One of the most interesting things I have come to discover in my life as a believer is that the roadmap which God has laid out for us to come to him does not require that we be nice people but rather that we be real people. We go to God by being real, accepting who we are; going to him the way we are.
Just look at Peter in the gospel of today. He said,” depart from me, Lord, for I am a sinful man.” Jesus did not listen to him. Jesus did not depart. He did not even ask Peter to go and clean up himself before he could become his apostle. No. Peter knew he was unworthy, sinful, human and makes mistakes. That is the type of people Jesus wants – fornicators, racists, terrorists, killers, etc.
If you read the story of the prodigal son in the Bible (Luke 15:11-32) and then the story of the tax collector (Luke 18:9-14), you will get to understand how Jesus turns the spirituality of perfection upside down. In both stories, the ones who have done it wrong and are humble about it (the younger son and the tax collector) are the ones who are forgiven, transformed, and rewarded. Those who are proud of how they have done everything right-but also feel superior to others, or feel they are now entitled-are not open to God’s blessing. This is Jesus’ Great Reversal theme. He turns religion on its head.

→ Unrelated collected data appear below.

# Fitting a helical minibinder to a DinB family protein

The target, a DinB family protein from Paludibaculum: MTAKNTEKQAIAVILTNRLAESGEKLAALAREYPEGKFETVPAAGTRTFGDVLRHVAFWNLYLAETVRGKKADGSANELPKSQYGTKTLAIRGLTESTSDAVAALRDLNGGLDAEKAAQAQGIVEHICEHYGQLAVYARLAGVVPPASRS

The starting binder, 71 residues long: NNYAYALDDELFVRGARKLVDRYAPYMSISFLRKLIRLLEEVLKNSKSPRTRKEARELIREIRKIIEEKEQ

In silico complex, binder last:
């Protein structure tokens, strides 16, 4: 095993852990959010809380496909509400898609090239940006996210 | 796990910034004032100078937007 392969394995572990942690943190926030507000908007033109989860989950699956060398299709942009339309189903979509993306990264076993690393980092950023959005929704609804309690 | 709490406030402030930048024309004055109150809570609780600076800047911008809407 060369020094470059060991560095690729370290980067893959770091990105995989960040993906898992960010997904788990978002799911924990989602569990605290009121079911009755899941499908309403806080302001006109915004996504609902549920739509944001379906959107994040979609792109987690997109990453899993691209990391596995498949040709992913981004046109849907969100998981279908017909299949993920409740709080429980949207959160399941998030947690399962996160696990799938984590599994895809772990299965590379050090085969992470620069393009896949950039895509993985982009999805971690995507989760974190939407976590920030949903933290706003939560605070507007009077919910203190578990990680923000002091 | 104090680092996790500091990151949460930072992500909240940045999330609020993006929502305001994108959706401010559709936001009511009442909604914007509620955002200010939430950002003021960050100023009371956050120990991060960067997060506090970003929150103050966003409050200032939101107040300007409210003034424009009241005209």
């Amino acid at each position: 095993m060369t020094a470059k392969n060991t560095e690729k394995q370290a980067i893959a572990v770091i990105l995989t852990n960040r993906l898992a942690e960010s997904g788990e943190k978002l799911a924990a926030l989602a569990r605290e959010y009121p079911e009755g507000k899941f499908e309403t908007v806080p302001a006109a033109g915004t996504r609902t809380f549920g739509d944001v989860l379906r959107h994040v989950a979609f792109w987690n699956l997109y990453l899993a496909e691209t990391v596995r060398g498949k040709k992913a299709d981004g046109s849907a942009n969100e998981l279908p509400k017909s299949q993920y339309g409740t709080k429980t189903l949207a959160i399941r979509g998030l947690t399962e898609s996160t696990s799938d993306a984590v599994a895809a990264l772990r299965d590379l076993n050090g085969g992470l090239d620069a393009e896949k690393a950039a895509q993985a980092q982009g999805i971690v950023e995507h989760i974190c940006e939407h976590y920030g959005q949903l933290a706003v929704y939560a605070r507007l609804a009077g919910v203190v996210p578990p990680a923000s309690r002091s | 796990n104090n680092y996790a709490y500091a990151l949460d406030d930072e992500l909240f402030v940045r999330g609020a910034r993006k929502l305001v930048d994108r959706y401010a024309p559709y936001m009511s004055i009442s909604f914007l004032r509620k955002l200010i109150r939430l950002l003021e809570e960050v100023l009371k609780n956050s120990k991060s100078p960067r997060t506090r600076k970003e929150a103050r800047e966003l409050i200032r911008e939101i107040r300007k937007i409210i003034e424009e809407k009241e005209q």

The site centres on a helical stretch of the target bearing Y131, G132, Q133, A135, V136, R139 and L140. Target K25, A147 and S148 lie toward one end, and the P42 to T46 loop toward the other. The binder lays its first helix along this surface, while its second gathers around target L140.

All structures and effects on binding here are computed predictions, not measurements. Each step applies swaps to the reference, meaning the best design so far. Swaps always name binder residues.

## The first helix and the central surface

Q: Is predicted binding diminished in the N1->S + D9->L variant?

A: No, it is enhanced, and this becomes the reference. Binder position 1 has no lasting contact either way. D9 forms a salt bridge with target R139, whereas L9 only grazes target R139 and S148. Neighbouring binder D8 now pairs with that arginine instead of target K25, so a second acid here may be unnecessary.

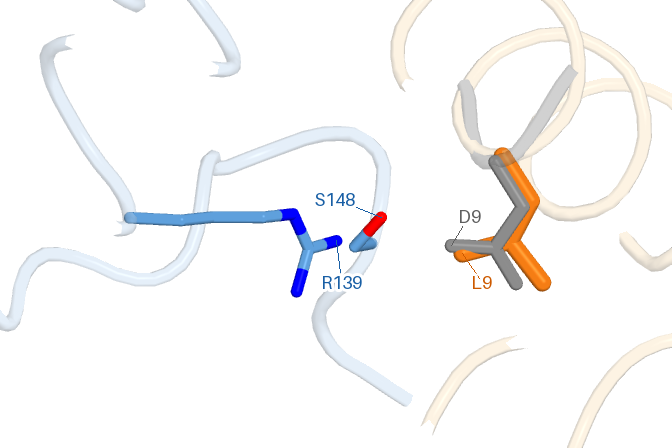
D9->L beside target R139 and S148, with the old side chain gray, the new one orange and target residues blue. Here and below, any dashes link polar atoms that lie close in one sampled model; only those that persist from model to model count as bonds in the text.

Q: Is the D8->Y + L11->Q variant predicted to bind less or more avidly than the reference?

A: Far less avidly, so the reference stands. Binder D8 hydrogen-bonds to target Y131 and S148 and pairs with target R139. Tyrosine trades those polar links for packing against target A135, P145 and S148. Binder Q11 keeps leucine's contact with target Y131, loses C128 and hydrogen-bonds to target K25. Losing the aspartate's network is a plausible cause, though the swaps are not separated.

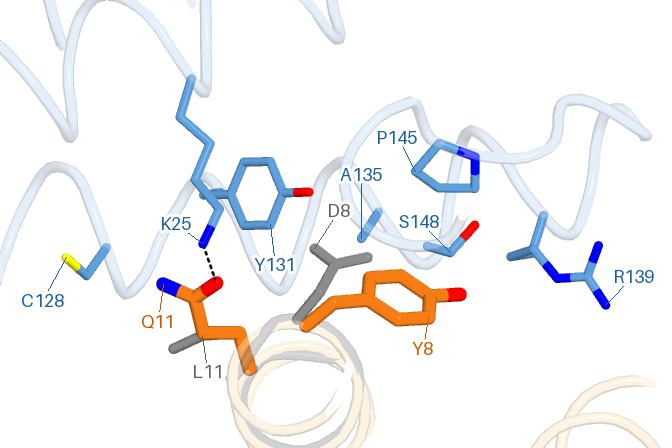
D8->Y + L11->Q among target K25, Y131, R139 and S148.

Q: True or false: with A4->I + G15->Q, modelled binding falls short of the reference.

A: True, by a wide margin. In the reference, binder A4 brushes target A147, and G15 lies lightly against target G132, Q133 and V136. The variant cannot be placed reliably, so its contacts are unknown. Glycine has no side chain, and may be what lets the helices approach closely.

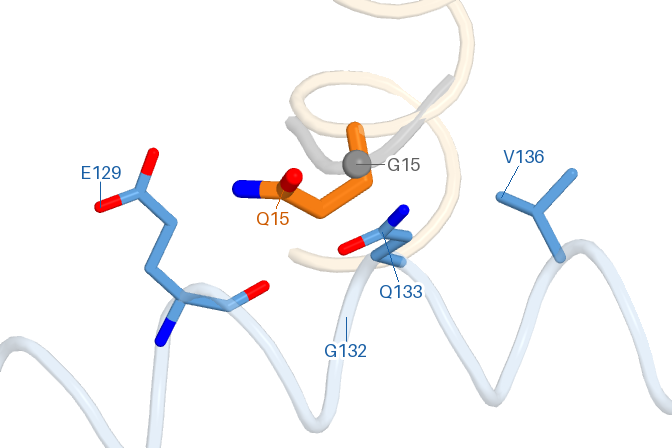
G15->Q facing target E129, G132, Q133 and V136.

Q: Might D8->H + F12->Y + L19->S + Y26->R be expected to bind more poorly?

Peter and his colleague labored all day at the sea and caught nothing. It is not by power or might. But when they encounter Jesus, the story became different. Grace and insight, often, come to us in those moments all our resources, strategies and skills have been expended without any reward. In that moment, life will lead us to the edge of our own resources through such events. We must be led to an experience or situation that we cannot fix or control or understand. That’s where faith begins.
We have to go to God the way we are. He is not even interested in changing us. He just wants to love us unconditionally. It is actually our experience of God’s unconditional love that transforms us. We do not become good that God may love us. No. He loves us so that we can become good. God’s love comes first. That is why it is difficult to have real conversion, if you have not really experienced God’s love.
The story of Zacchaeus in Luke 19:1-10 captures vividly the whole point. Zacchaeus came into Jericho wanting to see Jesus. He was as short man and had to climb on top of the tree. Jesus asked him to come down and promised to go to his house. But the crowd were critical of Jesus because he is going to the house of a sinner and tax collector. Jesus ignored them. Jesus did not ask Zacchaeus to repent before he could go to his house. No. Jesus went to his house, ate and wined with him. It was then that Zacchaeus could no longer contain the immensity of this divine unconditional love. He stood up and vowed to return everything that he has collected from the poor unjustly. It was then that he repented. So, you see? It was God’s unconditional love that came first, followed by transformation of Zacchaeus and then his confession and repentance.
Jeremiah in the first reading, Paul in the second reading and Peter in the gospel. They all conspire to inspire us to come to God by being real, not hiding whom we are. If Jesus did not depart from Peter, he will not depart from you when you present yourselves to him.